Can centralized advising boost four-year graduation rates?

Iris Camille Claudio

With two fall classes behind it and another on the way, UT’s experiment with centralized advising for first-year students appears to be working as intended. Created to help students who didn’t know what major to pursue, the Center for Strategic Advising, located in the School of Undergraduate Studies, offers them close guidance while they sample the University’s wide range of academic delights for one or two years before choosing one they really like. It’s all with an eye toward improving retention and graduating more students within four years.

Before 2009, students applying to UT had to pick the college in which they expected to major. Unfortunately, many prospective students did not have enough good information to choose well. And many first-year students, who arrived in, say, communications only to learn they might want to do business or engineering or math, could only get advising within their college. As a result, they chose majors that were inappropriate for them and later, in the inevitable process of changing, lost valuable time toward graduation.

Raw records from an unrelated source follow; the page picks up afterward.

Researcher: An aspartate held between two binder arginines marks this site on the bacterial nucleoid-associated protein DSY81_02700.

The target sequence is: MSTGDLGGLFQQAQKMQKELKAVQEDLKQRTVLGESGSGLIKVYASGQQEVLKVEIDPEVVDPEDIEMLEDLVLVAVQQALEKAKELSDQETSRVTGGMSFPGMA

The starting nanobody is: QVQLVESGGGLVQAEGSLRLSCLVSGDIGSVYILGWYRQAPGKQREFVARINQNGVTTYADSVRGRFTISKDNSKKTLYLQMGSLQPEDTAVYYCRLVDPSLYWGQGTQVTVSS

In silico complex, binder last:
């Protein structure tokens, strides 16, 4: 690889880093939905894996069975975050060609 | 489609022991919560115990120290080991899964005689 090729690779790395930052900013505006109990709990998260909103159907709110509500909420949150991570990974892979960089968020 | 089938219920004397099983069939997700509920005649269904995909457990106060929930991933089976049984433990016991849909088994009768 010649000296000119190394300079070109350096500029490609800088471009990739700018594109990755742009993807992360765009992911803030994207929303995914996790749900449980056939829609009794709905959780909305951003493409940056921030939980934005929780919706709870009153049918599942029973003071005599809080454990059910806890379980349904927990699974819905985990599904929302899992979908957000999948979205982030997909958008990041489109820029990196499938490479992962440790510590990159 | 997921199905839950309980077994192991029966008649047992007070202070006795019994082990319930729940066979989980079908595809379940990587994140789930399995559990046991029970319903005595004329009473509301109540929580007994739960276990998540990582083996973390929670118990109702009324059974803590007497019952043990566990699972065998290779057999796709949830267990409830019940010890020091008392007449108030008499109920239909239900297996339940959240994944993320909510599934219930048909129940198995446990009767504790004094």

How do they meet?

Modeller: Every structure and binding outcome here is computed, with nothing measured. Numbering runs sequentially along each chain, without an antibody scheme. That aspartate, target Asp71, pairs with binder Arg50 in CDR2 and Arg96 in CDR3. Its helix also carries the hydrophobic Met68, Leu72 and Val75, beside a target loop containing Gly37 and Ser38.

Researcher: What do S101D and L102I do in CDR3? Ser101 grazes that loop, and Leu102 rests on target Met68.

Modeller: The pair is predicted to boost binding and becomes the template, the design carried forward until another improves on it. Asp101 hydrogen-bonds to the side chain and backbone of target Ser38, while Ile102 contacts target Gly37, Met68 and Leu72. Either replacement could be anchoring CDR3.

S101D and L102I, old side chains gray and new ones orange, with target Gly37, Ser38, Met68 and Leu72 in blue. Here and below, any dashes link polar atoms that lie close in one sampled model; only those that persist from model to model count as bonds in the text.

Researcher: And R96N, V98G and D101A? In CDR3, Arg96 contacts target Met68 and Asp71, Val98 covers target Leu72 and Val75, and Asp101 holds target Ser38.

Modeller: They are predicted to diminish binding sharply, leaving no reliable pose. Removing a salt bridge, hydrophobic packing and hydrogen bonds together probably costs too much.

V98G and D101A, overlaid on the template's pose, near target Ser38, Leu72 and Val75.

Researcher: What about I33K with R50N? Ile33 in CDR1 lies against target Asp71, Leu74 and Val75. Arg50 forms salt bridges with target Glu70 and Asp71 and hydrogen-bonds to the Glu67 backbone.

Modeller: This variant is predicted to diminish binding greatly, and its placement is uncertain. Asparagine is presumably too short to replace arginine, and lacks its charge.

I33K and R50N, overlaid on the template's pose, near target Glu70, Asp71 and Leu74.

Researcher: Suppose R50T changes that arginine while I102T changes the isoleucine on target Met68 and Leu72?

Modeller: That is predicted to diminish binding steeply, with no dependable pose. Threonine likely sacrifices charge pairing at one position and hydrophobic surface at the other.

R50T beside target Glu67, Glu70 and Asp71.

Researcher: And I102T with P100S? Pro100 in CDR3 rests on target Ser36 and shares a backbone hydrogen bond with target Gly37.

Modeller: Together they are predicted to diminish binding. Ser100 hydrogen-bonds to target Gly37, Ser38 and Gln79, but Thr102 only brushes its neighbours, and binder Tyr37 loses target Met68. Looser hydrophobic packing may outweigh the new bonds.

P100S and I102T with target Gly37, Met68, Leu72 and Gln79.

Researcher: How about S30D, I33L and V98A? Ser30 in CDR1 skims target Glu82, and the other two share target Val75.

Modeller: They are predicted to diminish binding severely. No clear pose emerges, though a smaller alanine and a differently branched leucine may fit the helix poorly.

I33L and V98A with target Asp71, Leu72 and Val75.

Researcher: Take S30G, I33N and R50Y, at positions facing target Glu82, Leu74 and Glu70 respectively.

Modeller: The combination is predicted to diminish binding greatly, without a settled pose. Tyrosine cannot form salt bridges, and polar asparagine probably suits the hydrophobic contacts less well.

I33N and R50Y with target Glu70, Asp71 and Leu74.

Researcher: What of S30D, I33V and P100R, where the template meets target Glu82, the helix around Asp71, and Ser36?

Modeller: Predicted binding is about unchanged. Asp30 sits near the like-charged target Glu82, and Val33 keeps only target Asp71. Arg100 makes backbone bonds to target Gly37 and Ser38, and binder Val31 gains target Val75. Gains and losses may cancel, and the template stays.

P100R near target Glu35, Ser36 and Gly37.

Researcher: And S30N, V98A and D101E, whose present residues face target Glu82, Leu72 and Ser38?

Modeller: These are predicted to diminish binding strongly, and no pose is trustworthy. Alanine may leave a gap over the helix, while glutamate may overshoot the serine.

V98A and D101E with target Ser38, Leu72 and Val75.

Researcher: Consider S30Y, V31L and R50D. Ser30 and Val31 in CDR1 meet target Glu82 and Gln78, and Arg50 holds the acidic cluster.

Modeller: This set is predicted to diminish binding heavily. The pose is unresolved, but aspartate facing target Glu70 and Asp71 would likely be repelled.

Since the fall of 2009, however, applicants unsure of what they want to study have been allowed to opt directly in to the School of Undergraduate Studies, which itself does not have any majors. There, specially trained advisors help students choose a major within any of the other colleges and help them apply, so that they graduate in four years.

“I have always thought it cruel to require students to choose a major before they come to college,” says Paul Woodruff, dean of the School of Undergraduate Studies. “The University offers many more opportunities than a high school student can imagine, and we need to help each student find the opportunity that works best. Smart students, after a little exploration and some skilled advising, always make good choices.”

The initial numbers look promising. The college expanded from 769 students in its first year to 1,570 in its second. At press time, 677 have declared majors in other colleges, including the most competitive ones. Had they all gone into liberal arts, it would have spelled disaster for one of the Commission of 125’s key notions: that there are bright students who just don’t yet know what they want to do, and that centralized advising can help them decide.

Promising as these early numbers are, administrators won’t know yet if they’ve discovered a working formula until students in these first few cohorts start graduating. If they show a better four-year graduation rate, the centralized advising model—widespread at competitor schools—will be validated here, and UT will be able to point to the program as a real academic productivity gain.